Produce an exact copy of all the data below, dropping every image.
+++
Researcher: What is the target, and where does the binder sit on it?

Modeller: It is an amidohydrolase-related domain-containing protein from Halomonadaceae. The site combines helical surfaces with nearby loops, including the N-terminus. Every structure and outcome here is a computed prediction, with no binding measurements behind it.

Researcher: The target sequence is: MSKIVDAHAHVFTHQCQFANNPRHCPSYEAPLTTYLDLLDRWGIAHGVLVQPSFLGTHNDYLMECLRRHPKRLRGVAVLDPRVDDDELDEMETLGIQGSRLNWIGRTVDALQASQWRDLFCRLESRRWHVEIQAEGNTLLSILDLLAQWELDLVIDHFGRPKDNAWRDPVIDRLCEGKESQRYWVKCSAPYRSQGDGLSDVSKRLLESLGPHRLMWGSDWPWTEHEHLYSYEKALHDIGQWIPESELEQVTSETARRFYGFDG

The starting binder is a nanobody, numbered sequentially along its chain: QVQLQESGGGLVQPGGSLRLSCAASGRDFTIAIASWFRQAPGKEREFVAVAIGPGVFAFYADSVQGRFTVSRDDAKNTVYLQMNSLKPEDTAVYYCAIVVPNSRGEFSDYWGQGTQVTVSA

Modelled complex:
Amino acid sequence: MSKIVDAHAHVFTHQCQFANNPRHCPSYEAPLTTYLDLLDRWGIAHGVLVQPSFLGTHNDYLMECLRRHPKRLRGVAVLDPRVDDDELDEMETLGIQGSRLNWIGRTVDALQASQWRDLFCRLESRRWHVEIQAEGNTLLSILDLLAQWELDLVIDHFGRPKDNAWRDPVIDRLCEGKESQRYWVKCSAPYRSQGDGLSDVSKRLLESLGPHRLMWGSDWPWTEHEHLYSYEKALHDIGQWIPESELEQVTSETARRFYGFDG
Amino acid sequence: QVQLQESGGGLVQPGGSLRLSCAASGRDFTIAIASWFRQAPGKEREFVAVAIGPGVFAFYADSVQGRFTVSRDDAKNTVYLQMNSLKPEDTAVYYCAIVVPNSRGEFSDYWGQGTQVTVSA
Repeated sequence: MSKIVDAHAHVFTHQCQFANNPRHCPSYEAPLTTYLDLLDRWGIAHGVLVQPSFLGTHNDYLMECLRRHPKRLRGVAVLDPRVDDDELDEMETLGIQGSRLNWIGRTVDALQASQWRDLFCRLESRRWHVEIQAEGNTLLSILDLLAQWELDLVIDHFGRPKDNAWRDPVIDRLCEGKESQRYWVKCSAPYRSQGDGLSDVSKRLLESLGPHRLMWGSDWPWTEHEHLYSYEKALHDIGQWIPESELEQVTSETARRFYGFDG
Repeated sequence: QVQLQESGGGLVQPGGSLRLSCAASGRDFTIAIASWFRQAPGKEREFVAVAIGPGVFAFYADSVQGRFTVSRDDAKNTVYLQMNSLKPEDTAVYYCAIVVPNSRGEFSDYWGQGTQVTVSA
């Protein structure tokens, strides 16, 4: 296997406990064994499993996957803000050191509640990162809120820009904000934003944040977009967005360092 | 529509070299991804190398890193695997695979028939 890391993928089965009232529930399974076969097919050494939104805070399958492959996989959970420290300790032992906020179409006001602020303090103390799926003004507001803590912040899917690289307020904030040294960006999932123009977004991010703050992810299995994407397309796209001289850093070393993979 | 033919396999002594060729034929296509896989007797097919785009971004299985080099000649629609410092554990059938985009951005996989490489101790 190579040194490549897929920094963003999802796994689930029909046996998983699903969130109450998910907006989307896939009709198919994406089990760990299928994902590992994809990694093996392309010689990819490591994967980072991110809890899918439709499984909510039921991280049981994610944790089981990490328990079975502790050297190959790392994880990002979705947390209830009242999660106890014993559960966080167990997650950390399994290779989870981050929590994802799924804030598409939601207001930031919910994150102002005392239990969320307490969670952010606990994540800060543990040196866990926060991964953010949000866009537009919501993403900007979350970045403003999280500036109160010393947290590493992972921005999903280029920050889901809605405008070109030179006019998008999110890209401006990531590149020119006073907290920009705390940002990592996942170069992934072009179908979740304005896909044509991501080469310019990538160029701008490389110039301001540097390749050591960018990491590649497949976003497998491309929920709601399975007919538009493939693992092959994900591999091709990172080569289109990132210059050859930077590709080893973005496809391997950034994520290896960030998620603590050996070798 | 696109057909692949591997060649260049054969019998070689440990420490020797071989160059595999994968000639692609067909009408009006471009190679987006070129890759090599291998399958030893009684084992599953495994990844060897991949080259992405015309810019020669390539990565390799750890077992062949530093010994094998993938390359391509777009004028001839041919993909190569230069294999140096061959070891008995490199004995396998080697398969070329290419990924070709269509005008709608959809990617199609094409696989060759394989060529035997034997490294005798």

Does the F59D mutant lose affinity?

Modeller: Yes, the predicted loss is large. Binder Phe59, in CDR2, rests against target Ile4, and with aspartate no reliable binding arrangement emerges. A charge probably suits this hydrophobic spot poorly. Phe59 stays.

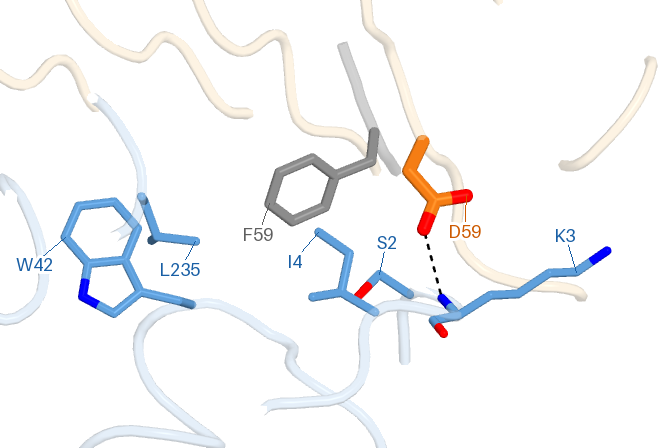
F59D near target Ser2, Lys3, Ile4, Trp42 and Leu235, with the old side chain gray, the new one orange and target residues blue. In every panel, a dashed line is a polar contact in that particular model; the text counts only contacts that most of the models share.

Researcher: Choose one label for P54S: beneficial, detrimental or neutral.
+++
THE ANSWER:
Researcher: What is the target, and where does the binder sit on it?

Modeller: It is an amidohydrolase-related domain-containing protein from Halomonadaceae. The site combines helical surfaces with nearby loops, including the N-terminus. Every structure and outcome here is a computed prediction, with no binding measurements behind it.

Researcher: The target sequence is: MSKIVDAHAHVFTHQCQFANNPRHCPSYEAPLTTYLDLLDRWGIAHGVLVQPSFLGTHNDYLMECLRRHPKRLRGVAVLDPRVDDDELDEMETLGIQGSRLNWIGRTVDALQASQWRDLFCRLESRRWHVEIQAEGNTLLSILDLLAQWELDLVIDHFGRPKDNAWRDPVIDRLCEGKESQRYWVKCSAPYRSQGDGLSDVSKRLLESLGPHRLMWGSDWPWTEHEHLYSYEKALHDIGQWIPESELEQVTSETARRFYGFDG

The starting binder is a nanobody, numbered sequentially along its chain: QVQLQESGGGLVQPGGSLRLSCAASGRDFTIAIASWFRQAPGKEREFVAVAIGPGVFAFYADSVQGRFTVSRDDAKNTVYLQMNSLKPEDTAVYYCAIVVPNSRGEFSDYWGQGTQVTVSA

Modelled complex:
Amino acid sequence: MSKIVDAHAHVFTHQCQFANNPRHCPSYEAPLTTYLDLLDRWGIAHGVLVQPSFLGTHNDYLMECLRRHPKRLRGVAVLDPRVDDDELDEMETLGIQGSRLNWIGRTVDALQASQWRDLFCRLESRRWHVEIQAEGNTLLSILDLLAQWELDLVIDHFGRPKDNAWRDPVIDRLCEGKESQRYWVKCSAPYRSQGDGLSDVSKRLLESLGPHRLMWGSDWPWTEHEHLYSYEKALHDIGQWIPESELEQVTSETARRFYGFDG
Amino acid sequence: QVQLQESGGGLVQPGGSLRLSCAASGRDFTIAIASWFRQAPGKEREFVAVAIGPGVFAFYADSVQGRFTVSRDDAKNTVYLQMNSLKPEDTAVYYCAIVVPNSRGEFSDYWGQGTQVTVSA
Repeated sequence: MSKIVDAHAHVFTHQCQFANNPRHCPSYEAPLTTYLDLLDRWGIAHGVLVQPSFLGTHNDYLMECLRRHPKRLRGVAVLDPRVDDDELDEMETLGIQGSRLNWIGRTVDALQASQWRDLFCRLESRRWHVEIQAEGNTLLSILDLLAQWELDLVIDHFGRPKDNAWRDPVIDRLCEGKESQRYWVKCSAPYRSQGDGLSDVSKRLLESLGPHRLMWGSDWPWTEHEHLYSYEKALHDIGQWIPESELEQVTSETARRFYGFDG
Repeated sequence: QVQLQESGGGLVQPGGSLRLSCAASGRDFTIAIASWFRQAPGKEREFVAVAIGPGVFAFYADSVQGRFTVSRDDAKNTVYLQMNSLKPEDTAVYYCAIVVPNSRGEFSDYWGQGTQVTVSA
């Protein structure tokens, strides 16, 4: 296997406990064994499993996957803000050191509640990162809120820009904000934003944040977009967005360092 | 529509070299991804190398890193695997695979028939 890391993928089965009232529930399974076969097919050494939104805070399958492959996989959970420290300790032992906020179409006001602020303090103390799926003004507001803590912040899917690289307020904030040294960006999932123009977004991010703050992810299995994407397309796209001289850093070393993979 | 033919396999002594060729034929296509896989007797097919785009971004299985080099000649629609410092554990059938985009951005996989490489101790 190579040194490549897929920094963003999802796994689930029909046996998983699903969130109450998910907006989307896939009709198919994406089990760990299928994902590992994809990694093996392309010689990819490591994967980072991110809890899918439709499984909510039921991280049981994610944790089981990490328990079975502790050297190959790392994880990002979705947390209830009242999660106890014993559960966080167990997650950390399994290779989870981050929590994802799924804030598409939601207001930031919910994150102002005392239990969320307490969670952010606990994540800060543990040196866990926060991964953010949000866009537009919501993403900007979350970045403003999280500036109160010393947290590493992972921005999903280029920050889901809605405008070109030179006019998008999110890209401006990531590149020119006073907290920009705390940002990592996942170069992934072009179908979740304005896909044509991501080469310019990538160029701008490389110039301001540097390749050591960018990491590649497949976003497998491309929920709601399975007919538009493939693992092959994900591999091709990172080569289109990132210059050859930077590709080893973005496809391997950034994520290896960030998620603590050996070798 | 696109057909692949591997060649260049054969019998070689440990420490020797071989160059595999994968000639692609067909009408009006471009190679987006070129890759090599291998399958030893009684084992599953495994990844060897991949080259992405015309810019020669390539990565390799750890077992062949530093010994094998993938390359391509777009004028001839041919993909190569230069294999140096061959070891008995490199004995396998080697398969070329290419990924070709269509005008709608959809990617199609094409696989060759394989060529035997034997490294005798």

Does the F59D mutant lose affinity?

Modeller: Yes, the predicted loss is large. Binder Phe59, in CDR2, rests against target Ile4, and with aspartate no reliable binding arrangement emerges. A charge probably suits this hydrophobic spot poorly. Phe59 stays.

F59D near target Ser2, Lys3, Ile4, Trp42 and Leu235, with the old side chain gray, the new one orange and target residues blue. In every panel, a dashed line is a polar contact in that particular model; the text counts only contacts that most of the models share.

Researcher: Choose one label for P54S: beneficial, detrimental or neutral.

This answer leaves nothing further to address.